==== DATA RECORDS
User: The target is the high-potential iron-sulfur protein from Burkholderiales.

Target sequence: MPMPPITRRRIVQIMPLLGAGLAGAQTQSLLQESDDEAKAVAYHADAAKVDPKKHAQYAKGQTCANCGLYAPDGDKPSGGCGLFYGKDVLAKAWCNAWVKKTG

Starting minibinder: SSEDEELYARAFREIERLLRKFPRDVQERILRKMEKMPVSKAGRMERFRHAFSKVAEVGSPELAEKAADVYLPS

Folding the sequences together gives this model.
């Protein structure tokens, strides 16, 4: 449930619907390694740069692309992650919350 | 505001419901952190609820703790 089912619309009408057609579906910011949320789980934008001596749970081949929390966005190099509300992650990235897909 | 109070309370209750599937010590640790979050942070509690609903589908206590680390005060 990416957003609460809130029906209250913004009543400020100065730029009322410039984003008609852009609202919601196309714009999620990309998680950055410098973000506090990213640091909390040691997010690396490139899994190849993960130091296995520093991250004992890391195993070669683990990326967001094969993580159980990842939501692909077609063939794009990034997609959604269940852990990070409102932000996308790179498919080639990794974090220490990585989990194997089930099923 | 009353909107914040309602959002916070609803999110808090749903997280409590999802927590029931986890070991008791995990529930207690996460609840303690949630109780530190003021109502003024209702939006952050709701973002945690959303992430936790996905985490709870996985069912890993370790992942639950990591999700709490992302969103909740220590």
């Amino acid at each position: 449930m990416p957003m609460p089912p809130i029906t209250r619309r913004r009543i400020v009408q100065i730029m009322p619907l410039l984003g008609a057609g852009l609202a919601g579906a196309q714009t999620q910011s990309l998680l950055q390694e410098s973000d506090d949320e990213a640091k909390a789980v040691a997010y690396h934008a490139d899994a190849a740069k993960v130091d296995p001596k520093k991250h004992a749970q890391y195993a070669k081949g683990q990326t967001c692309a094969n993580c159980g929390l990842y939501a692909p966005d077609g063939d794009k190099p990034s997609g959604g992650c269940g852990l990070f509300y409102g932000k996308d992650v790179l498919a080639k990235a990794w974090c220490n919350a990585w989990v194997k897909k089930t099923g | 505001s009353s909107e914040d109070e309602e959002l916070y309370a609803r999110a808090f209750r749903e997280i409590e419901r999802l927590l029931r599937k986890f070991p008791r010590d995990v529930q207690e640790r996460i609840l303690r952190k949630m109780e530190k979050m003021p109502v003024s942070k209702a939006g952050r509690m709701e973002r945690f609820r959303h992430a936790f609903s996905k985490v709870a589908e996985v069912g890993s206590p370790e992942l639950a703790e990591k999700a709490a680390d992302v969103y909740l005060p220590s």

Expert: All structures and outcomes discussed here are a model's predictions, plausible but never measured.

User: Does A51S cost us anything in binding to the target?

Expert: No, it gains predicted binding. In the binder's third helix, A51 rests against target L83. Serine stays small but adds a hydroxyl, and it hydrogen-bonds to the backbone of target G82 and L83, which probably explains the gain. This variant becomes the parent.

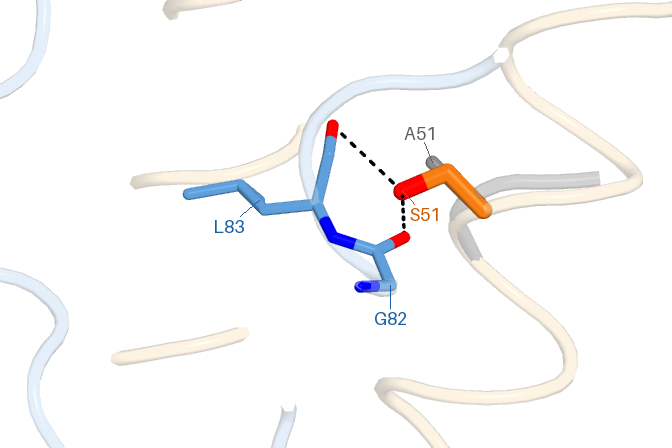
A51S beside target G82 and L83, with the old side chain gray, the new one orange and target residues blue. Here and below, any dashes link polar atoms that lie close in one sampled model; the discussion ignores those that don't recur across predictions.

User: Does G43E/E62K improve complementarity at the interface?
========
**YOUR OBJECTIVE**
Transcribe, please, every line from the first line of the listing above through the line with "structure tokens, strides". Keep both ends and nothing else.

**RESPONSE AREA**
User: The target is the high-potential iron-sulfur protein from Burkholderiales.

Target sequence: MPMPPITRRRIVQIMPLLGAGLAGAQTQSLLQESDDEAKAVAYHADAAKVDPKKHAQYAKGQTCANCGLYAPDGDKPSGGCGLFYGKDVLAKAWCNAWVKKTG

Starting minibinder: SSEDEELYARAFREIERLLRKFPRDVQERILRKMEKMPVSKAGRMERFRHAFSKVAEVGSPELAEKAADVYLPS

Folding the sequences together gives this model.
């Protein structure tokens, strides 16, 4: 449930619907390694740069692309992650919350 | 505001419901952190609820703790 089912619309009408057609579906910011949320789980934008001596749970081949929390966005190099509300992650990235897909 | 109070309370209750599937010590640790979050942070509690609903589908206590680390005060 990416957003609460809130029906209250913004009543400020100065730029009322410039984003008609852009609202919601196309714009999620990309998680950055410098973000506090990213640091909390040691997010690396490139899994190849993960130091296995520093991250004992890391195993070669683990990326967001094969993580159980990842939501692909077609063939794009990034997609959604269940852990990070409102932000996308790179498919080639990794974090220490990585989990194997089930099923 | 009353909107914040309602959002916070609803999110808090749903997280409590999802927590029931986890070991008791995990529930207690996460609840303690949630109780530190003021109502003024209702939006952050709701973002945690959303992430936790996905985490709870996985069912890993370790992942639950990591999700709490992302969103909740220590």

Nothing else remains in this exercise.